### DIRECTIONS FOR THIS TASK
Copy out the lines below that hold the word "bridge".

#####

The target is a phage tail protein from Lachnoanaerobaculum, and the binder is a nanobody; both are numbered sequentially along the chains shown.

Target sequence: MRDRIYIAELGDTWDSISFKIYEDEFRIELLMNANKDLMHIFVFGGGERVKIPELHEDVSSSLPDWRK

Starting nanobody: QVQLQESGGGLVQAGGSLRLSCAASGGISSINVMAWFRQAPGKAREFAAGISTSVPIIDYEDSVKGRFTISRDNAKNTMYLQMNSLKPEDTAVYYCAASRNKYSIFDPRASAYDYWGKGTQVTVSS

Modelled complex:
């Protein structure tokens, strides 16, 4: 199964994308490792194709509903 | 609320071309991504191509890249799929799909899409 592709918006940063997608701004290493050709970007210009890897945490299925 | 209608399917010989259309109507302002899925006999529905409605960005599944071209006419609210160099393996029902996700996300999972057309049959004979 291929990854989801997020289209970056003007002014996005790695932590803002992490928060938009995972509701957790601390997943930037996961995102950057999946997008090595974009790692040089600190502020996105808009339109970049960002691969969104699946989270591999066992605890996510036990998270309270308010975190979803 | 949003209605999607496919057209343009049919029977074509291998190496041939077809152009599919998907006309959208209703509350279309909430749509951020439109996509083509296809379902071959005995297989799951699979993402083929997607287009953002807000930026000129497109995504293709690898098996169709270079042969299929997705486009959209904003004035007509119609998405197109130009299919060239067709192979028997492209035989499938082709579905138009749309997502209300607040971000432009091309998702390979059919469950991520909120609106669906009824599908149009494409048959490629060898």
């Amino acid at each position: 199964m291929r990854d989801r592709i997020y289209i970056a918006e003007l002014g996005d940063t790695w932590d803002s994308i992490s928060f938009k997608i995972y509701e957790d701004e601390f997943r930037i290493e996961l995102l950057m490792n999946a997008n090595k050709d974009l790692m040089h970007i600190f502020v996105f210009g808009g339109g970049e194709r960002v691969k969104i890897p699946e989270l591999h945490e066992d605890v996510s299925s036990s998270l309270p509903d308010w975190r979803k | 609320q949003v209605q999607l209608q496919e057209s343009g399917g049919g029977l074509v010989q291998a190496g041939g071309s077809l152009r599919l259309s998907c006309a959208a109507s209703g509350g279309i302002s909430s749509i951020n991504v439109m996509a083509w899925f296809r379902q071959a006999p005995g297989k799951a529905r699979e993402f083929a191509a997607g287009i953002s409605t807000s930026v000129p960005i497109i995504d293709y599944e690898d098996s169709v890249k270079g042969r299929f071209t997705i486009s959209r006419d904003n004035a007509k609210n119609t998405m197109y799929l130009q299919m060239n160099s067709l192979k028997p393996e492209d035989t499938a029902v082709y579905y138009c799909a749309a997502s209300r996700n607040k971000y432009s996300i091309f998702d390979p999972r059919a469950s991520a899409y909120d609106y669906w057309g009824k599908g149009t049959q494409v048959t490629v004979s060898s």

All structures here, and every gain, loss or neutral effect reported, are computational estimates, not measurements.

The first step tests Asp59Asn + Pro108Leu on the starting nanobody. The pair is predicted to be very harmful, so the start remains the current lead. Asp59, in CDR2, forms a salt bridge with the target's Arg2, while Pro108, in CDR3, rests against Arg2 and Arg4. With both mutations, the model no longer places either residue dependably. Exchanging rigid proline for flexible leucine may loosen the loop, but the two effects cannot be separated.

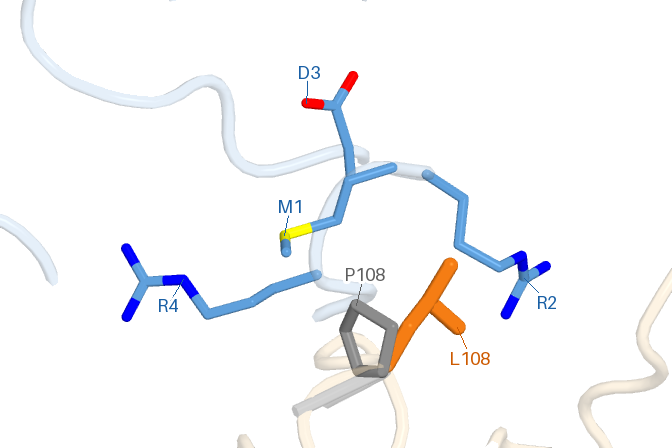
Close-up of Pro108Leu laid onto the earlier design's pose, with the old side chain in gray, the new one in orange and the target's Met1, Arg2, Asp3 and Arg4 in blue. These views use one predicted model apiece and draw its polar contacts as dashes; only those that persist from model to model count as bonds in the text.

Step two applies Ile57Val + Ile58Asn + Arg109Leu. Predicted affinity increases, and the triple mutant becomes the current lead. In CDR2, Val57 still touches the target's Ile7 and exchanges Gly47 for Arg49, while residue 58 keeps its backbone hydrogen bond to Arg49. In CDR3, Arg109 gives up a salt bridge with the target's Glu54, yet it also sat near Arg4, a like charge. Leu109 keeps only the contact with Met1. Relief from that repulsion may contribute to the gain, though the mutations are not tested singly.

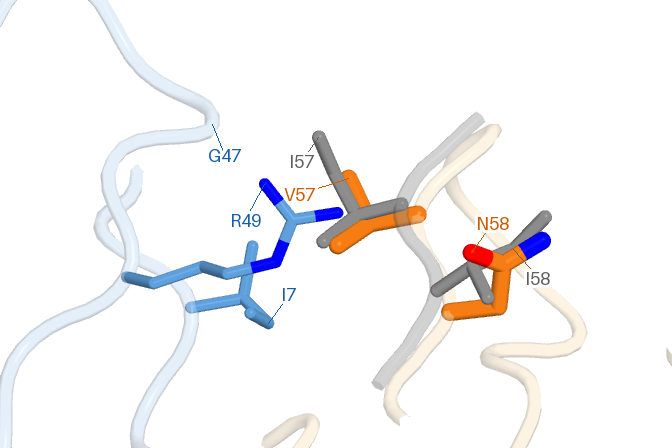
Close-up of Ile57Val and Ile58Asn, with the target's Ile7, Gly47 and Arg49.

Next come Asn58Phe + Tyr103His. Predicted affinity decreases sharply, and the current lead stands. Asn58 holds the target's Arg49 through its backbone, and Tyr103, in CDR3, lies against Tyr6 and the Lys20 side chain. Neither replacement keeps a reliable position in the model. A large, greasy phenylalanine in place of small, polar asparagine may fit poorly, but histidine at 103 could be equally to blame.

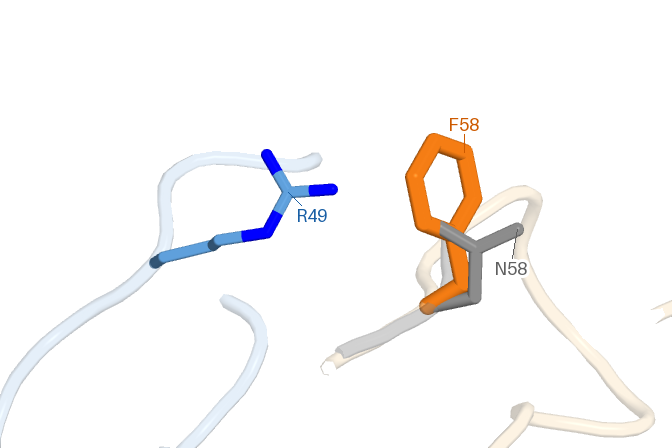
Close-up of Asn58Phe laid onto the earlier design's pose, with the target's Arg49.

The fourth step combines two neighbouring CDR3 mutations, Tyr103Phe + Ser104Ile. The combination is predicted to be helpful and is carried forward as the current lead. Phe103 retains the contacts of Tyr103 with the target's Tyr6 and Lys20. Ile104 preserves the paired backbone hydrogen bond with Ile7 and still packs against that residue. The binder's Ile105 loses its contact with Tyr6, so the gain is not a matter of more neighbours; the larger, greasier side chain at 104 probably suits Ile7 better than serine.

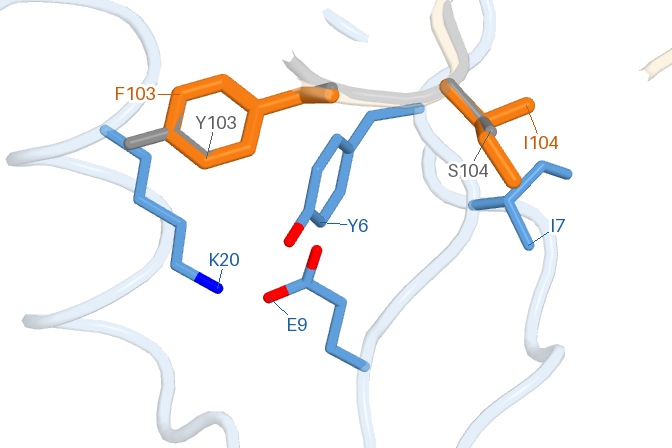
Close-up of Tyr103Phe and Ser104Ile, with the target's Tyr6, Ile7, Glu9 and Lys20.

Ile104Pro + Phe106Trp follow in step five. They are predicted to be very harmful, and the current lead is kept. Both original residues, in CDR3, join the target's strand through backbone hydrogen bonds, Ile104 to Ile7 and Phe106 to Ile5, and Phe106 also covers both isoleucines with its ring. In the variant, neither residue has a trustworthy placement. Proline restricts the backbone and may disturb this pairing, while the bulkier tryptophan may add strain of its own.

#####

### WRITTEN SOLUTION
The first step tests Asp59Asn + Pro108Leu on the starting nanobody. The pair is predicted to be very harmful, so the start remains the current lead. Asp59, in CDR2, forms a salt bridge with the target's Arg2, while Pro108, in CDR3, rests against Arg2 and Arg4. With both mutations, the model no longer places either residue dependably. Exchanging rigid proline for flexible leucine may loosen the loop, but the two effects cannot be separated.
Step two applies Ile57Val + Ile58Asn + Arg109Leu. Predicted affinity increases, and the triple mutant becomes the current lead. In CDR2, Val57 still touches the target's Ile7 and exchanges Gly47 for Arg49, while residue 58 keeps its backbone hydrogen bond to Arg49. In CDR3, Arg109 gives up a salt bridge with the target's Glu54, yet it also sat near Arg4, a like charge. Leu109 keeps only the contact with Met1. Relief from that repulsion may contribute to the gain, though the mutations are not tested singly.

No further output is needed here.